The researchers said this was likely via a “calcium antagonist effect”, which has been shown to help treat high blood pressure. Calcium antagonists (such as conventional calcium channel blockers) lower blood pressure by preventing calcium from entering cells of the heart and blood vessel walls.
In addition, they referred to a recent study that had reported moringa’s reductive effect on vascular oxidation in hypertensive rats.
Moringa’s anti-diabetic effects appear to be related to its isothiocyanates – sulphur-containing compounds also found in cruciferous vegetables – which lowered insulin resistance, while its antioxidant flavonoids and phenolic acids were said to increase insulin sensitivity.
Moringa has also been shown to influence carbohydrate metabolism by restoring beta-cell function and integrity, “increasing insulin activity, (and) improving glucose uptake and utilisation.” Beta-cells are major hormone secreting cells in the pancreas.
Additionally, several studies have documented moringa leaves’ ability to protect cells from oxidative DNA damage linked to cancer and degenerative diseases.
One such study reported that moringa leaves inhibited “the viability of acute myeloid leukaemia, acute lymphoblastic leukaemia and hepatocellular carcinoma cells,” attributing this quality to several bioactive compounds.
Moringa leaf extract was also shown to contain the growth of breast and pancreatic cancer cells, as well as to increase the efficacy of chemotherapy.
Moringa was also shown to be able to enhance memory, as well as prevent oxidative stress in Alzheimer’s disease; it was found to alter brain monoamines and electrical patterns in rats.

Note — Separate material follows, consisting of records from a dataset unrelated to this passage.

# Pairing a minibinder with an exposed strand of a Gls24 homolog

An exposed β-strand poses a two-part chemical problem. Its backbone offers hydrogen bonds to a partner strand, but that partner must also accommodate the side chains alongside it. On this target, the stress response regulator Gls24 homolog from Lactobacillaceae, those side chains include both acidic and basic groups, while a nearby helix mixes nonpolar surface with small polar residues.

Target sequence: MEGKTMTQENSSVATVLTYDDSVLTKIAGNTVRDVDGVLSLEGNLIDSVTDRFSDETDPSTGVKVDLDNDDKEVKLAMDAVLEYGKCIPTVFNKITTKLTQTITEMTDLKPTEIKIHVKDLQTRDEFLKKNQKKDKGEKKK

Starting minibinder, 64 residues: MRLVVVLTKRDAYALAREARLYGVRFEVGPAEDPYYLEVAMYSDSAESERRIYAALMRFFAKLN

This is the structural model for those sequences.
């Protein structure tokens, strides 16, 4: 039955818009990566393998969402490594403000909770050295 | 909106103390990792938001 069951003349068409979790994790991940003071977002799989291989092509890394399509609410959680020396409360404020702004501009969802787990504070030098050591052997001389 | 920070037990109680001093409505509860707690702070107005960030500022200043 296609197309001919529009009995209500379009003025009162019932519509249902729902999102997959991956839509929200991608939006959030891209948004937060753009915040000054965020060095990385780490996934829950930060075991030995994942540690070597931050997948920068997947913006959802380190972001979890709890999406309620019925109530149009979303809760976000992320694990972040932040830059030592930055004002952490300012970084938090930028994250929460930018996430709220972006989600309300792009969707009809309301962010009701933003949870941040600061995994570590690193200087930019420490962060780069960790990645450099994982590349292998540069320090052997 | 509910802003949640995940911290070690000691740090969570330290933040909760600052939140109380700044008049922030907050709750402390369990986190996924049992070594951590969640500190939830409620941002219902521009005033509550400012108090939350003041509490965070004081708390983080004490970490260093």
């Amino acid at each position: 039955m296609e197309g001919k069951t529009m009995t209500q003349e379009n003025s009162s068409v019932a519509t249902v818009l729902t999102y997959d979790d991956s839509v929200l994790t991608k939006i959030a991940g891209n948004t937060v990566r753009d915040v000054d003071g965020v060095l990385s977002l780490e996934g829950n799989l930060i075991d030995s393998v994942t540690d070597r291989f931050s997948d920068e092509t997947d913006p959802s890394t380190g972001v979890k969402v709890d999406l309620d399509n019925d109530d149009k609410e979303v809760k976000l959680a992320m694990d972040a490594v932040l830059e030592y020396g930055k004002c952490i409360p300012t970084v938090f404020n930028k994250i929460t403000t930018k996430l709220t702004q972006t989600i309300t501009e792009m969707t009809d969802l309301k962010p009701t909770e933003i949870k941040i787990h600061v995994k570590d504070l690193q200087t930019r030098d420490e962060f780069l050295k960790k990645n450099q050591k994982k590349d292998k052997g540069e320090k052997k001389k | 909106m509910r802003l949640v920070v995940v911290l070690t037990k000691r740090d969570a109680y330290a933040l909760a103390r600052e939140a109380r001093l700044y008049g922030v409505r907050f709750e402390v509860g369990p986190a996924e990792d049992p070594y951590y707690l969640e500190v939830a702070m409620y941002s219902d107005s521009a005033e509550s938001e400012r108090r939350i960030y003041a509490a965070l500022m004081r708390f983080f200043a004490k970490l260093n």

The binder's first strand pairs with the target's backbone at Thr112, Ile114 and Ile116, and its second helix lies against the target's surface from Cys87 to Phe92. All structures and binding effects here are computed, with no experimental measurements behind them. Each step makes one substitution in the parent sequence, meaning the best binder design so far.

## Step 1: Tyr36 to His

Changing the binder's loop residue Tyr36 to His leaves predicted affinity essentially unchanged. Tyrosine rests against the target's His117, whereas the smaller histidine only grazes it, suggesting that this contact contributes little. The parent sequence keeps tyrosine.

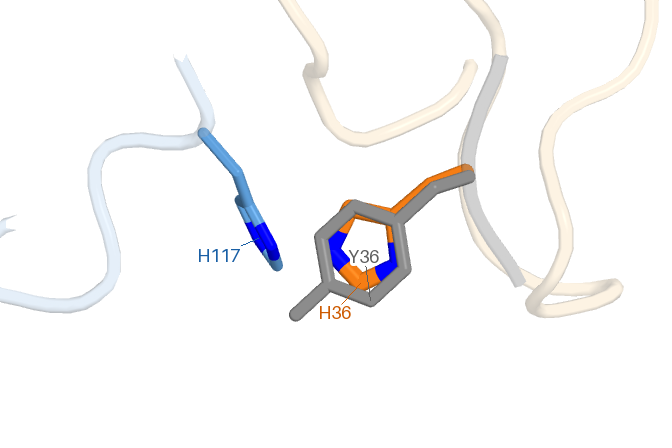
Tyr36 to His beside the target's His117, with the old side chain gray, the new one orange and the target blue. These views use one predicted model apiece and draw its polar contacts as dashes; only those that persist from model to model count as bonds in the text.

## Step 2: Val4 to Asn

Furthermore, in a mouse model of Parkinson’s disease, a bioactive compound in moringa was shown to stem from a process known as myrosinase hydrolysis, which helps reduce inflammation and cell death, as well as oxidative stress.
A botanical of note
Overall, the collective research suggests that moringa leaves are a potentially valuable source of herbal healing. Most of this research has been in the laboratory and in animals however, and human studies would be most welcome to confirm these effects.
In 2008 the National Institutes of Health named Moringa the “Botanical of the Year” in celebration of Earth Day. That’s because in addition to being a source of nutrition and potential healer it is also an environmentally valuable plant which grows in poor soil and drought conditions.
It is already considered a ‘superfood’ by some and powders, supplements and teas of moringa can be purchased in most health shops. The powder has a slightly spicy flavour, said to be somewhere between horseradish and asparagus, which makes it suitable for inclusion in green smoothies and soups. Try taking ½ to 1 tsp daily.